Records contained in a dataset:
----
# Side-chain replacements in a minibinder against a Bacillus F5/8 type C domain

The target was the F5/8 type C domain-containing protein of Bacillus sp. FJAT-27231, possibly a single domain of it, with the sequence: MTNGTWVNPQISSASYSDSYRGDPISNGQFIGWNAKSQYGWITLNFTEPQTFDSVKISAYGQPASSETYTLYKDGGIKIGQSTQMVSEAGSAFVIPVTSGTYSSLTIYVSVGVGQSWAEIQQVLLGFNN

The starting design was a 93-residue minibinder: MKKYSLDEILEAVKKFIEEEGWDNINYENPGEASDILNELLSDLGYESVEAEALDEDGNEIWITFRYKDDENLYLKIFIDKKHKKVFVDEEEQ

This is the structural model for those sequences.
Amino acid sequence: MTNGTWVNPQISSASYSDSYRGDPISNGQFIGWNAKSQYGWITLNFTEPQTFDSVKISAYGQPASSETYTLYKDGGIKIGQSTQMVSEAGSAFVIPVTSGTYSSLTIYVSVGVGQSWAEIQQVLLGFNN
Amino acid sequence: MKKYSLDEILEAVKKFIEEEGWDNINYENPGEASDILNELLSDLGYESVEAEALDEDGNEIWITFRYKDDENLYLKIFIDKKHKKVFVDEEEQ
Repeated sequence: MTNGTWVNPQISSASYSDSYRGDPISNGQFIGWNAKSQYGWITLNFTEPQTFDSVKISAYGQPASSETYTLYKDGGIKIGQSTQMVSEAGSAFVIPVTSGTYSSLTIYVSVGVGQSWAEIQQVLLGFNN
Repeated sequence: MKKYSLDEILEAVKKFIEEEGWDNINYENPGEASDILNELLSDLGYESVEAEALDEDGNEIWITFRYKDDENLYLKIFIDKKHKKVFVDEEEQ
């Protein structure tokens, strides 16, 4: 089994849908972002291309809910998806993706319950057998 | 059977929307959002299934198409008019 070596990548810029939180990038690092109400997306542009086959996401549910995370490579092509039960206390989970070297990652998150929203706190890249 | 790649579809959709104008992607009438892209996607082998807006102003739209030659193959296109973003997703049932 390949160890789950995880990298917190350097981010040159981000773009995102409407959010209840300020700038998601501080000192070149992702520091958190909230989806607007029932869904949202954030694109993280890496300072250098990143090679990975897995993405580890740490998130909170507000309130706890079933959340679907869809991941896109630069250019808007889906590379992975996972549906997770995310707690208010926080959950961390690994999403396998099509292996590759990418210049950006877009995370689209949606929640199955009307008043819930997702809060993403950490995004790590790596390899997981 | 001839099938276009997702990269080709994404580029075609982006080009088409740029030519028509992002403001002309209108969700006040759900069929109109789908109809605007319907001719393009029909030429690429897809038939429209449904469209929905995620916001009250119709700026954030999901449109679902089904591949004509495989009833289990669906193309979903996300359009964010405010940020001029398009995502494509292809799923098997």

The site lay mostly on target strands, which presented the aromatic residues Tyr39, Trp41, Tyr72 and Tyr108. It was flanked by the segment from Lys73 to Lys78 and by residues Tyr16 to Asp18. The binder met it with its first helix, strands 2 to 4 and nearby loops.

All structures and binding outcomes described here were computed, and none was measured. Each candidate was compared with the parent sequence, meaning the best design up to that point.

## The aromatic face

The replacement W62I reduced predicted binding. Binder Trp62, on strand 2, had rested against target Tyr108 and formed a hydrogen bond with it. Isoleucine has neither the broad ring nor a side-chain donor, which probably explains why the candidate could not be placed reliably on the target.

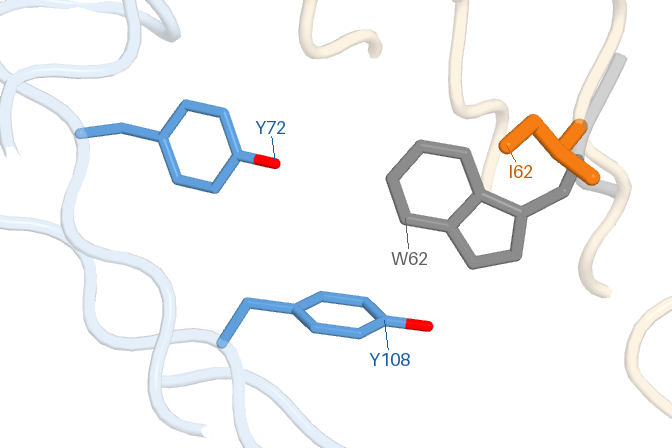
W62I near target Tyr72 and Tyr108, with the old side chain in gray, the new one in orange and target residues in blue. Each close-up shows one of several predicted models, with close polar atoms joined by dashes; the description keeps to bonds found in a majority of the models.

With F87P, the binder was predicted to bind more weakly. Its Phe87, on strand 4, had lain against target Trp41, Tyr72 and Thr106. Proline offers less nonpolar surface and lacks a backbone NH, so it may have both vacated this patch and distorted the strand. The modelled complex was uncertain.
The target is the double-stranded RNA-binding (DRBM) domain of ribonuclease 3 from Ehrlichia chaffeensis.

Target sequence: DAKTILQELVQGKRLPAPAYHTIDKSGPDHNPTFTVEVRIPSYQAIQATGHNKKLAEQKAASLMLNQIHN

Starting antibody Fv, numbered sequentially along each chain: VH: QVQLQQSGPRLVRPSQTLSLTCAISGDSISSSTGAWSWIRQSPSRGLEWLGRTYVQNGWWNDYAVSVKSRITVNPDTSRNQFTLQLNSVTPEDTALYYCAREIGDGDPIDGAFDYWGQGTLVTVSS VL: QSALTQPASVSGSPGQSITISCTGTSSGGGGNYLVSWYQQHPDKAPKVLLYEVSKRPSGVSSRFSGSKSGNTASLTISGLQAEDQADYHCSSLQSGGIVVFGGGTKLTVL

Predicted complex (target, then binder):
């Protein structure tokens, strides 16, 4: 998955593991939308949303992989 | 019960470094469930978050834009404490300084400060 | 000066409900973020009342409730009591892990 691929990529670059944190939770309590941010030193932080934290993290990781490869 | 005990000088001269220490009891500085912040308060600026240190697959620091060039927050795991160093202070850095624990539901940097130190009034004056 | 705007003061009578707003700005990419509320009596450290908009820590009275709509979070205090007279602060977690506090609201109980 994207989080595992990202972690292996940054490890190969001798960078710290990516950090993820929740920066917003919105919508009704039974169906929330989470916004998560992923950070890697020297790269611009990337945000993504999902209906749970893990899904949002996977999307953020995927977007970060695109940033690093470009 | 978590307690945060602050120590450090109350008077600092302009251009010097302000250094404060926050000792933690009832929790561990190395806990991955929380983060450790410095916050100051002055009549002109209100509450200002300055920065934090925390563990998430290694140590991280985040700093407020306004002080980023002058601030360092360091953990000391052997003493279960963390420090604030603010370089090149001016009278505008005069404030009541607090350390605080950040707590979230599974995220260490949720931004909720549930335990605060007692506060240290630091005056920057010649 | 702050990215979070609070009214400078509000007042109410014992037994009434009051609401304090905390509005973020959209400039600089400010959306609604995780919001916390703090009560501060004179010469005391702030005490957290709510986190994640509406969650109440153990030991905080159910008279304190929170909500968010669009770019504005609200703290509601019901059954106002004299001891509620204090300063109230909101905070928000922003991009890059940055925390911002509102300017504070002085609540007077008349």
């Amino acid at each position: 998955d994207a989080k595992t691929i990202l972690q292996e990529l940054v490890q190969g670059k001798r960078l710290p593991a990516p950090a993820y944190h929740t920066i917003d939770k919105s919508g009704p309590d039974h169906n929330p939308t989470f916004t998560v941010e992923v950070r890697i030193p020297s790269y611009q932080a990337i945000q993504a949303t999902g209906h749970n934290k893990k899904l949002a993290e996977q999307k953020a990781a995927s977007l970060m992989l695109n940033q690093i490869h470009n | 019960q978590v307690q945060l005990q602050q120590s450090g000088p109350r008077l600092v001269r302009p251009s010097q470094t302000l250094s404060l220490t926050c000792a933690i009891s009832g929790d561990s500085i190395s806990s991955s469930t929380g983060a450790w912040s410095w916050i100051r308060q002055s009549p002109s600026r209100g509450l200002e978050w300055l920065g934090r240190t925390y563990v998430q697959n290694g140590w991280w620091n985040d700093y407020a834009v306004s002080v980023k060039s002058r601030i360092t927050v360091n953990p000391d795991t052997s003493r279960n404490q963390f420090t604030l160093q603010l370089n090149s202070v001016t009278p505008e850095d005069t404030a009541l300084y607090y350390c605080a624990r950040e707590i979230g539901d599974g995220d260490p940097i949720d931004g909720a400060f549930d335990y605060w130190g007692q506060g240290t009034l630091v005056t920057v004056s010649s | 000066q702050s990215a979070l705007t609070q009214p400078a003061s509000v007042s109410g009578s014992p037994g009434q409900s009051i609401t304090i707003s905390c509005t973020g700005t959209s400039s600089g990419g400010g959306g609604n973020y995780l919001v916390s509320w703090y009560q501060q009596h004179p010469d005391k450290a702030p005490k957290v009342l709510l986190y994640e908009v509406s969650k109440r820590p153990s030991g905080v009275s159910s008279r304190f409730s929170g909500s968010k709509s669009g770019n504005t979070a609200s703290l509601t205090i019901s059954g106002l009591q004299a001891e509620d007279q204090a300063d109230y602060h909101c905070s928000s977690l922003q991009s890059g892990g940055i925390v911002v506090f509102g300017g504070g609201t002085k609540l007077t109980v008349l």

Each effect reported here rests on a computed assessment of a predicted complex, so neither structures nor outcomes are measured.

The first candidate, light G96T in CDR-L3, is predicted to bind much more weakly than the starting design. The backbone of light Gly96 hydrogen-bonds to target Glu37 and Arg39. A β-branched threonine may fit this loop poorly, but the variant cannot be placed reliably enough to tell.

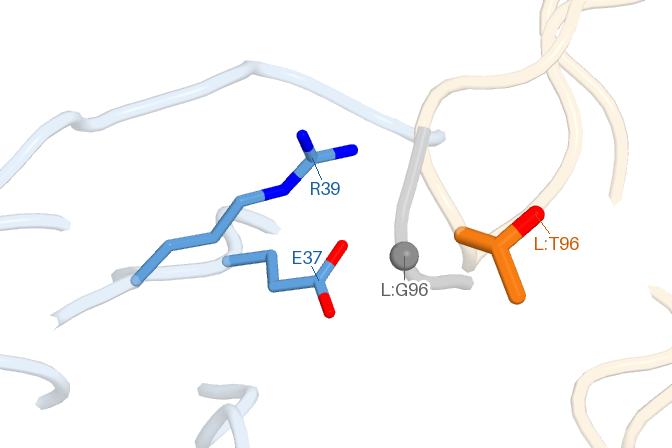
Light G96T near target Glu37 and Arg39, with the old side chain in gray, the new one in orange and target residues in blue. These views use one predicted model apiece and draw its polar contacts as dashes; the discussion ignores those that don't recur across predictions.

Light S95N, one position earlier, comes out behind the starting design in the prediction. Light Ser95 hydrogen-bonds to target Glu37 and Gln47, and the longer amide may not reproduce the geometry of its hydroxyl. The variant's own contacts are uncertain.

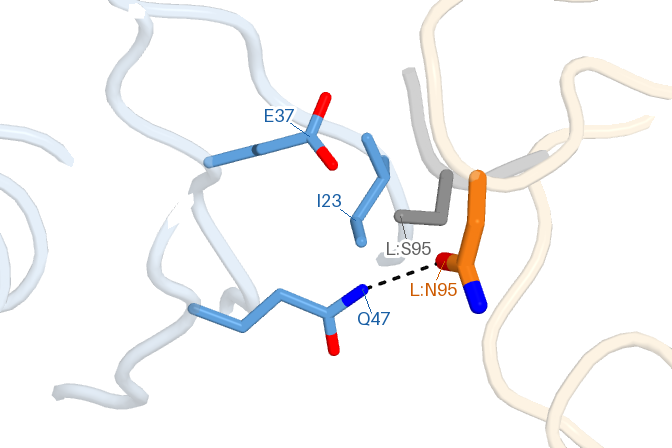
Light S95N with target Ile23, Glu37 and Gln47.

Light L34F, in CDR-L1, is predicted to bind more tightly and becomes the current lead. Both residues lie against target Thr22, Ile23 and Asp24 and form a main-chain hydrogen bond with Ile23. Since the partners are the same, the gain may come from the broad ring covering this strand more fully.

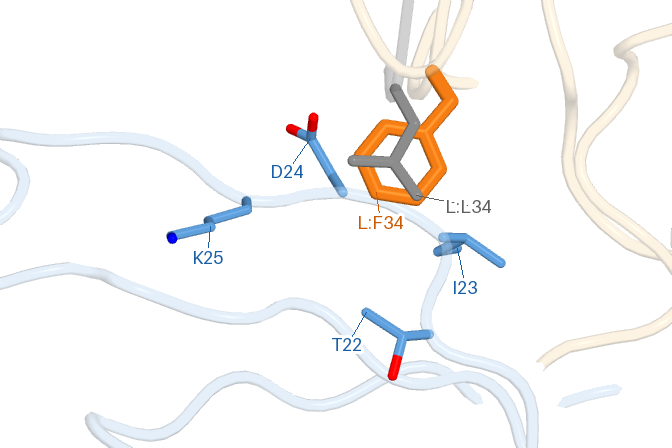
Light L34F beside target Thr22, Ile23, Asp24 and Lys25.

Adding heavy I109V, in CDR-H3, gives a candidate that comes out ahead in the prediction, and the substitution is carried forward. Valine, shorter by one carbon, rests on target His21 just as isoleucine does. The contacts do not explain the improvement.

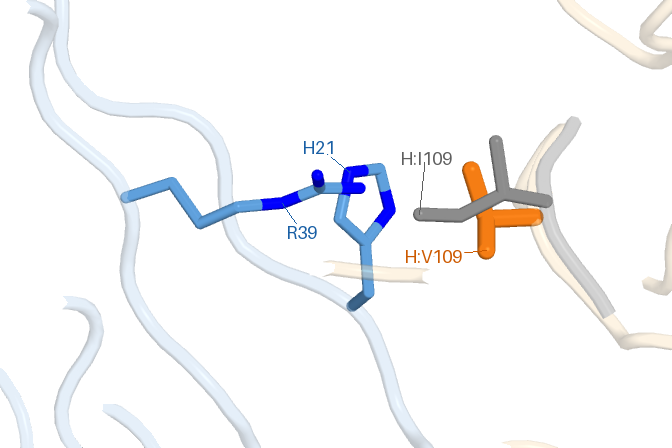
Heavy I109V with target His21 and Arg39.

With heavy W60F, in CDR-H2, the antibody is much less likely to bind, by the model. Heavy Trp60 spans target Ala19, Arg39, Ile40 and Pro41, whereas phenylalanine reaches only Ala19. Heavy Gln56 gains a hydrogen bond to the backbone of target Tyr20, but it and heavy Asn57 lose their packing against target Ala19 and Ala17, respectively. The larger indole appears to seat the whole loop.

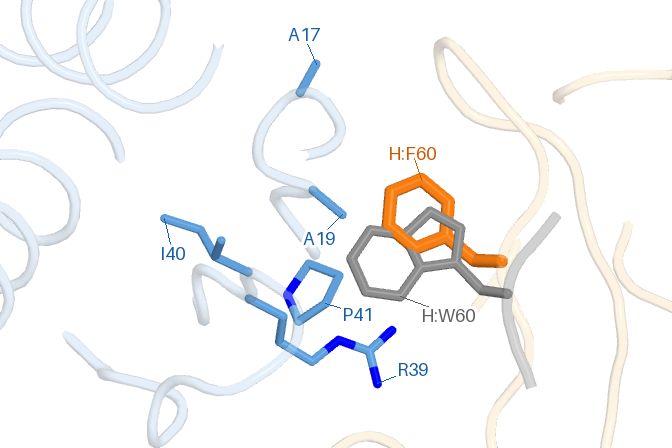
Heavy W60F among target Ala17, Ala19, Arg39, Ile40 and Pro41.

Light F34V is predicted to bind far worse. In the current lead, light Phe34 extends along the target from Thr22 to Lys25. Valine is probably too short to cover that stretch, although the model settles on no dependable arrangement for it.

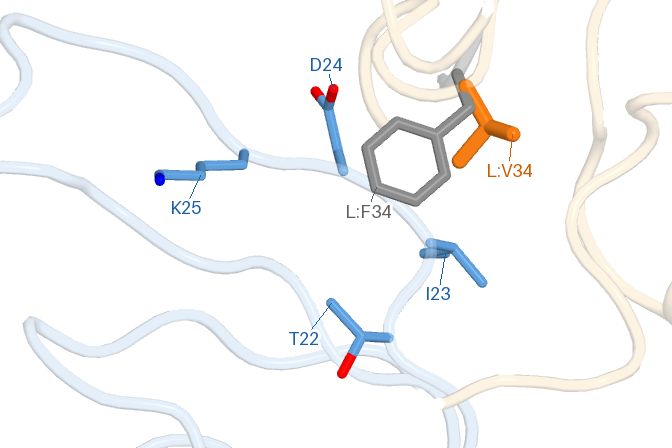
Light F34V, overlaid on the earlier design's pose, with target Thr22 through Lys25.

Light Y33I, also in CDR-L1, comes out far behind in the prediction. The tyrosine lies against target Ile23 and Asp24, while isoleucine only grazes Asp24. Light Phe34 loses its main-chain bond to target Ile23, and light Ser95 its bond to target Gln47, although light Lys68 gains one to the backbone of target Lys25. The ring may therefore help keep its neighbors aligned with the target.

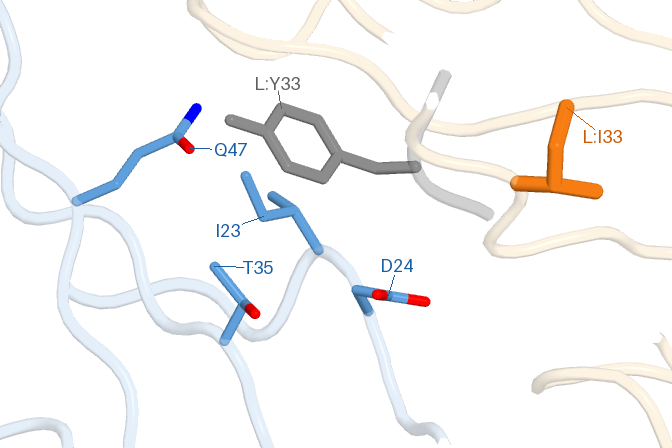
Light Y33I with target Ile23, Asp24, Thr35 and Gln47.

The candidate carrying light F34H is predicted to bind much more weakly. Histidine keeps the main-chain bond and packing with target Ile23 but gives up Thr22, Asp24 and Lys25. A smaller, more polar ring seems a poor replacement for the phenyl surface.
----
# [What the task asks]
Lines from the one with "Light L34F beside" through the final line of the records are the whole answer; print them exactly, minus any pictures.

# [Task output]
Light L34F beside target Thr22, Ile23, Asp24 and Lys25.

Adding heavy I109V, in CDR-H3, gives a candidate that comes out ahead in the prediction, and the substitution is carried forward. Valine, shorter by one carbon, rests on target His21 just as isoleucine does. The contacts do not explain the improvement.

Heavy I109V with target His21 and Arg39.

With heavy W60F, in CDR-H2, the antibody is much less likely to bind, by the model. Heavy Trp60 spans target Ala19, Arg39, Ile40 and Pro41, whereas phenylalanine reaches only Ala19. Heavy Gln56 gains a hydrogen bond to the backbone of target Tyr20, but it and heavy Asn57 lose their packing against target Ala19 and Ala17, respectively. The larger indole appears to seat the whole loop.

Heavy W60F among target Ala17, Ala19, Arg39, Ile40 and Pro41.

Light F34V is predicted to bind far worse. In the current lead, light Phe34 extends along the target from Thr22 to Lys25. Valine is probably too short to cover that stretch, although the model settles on no dependable arrangement for it.

Light F34V, overlaid on the earlier design's pose, with target Thr22 through Lys25.

Light Y33I, also in CDR-L1, comes out far behind in the prediction. The tyrosine lies against target Ile23 and Asp24, while isoleucine only grazes Asp24. Light Phe34 loses its main-chain bond to target Ile23, and light Ser95 its bond to target Gln47, although light Lys68 gains one to the backbone of target Lys25. The ring may therefore help keep its neighbors aligned with the target.

Light Y33I with target Ile23, Asp24, Thr35 and Gln47.

The candidate carrying light F34H is predicted to bind much more weakly. Histidine keeps the main-chain bond and packing with target Ile23 but gives up Thr22, Asp24 and Lys25. A smaller, more polar ring seems a poor replacement for the phenyl surface.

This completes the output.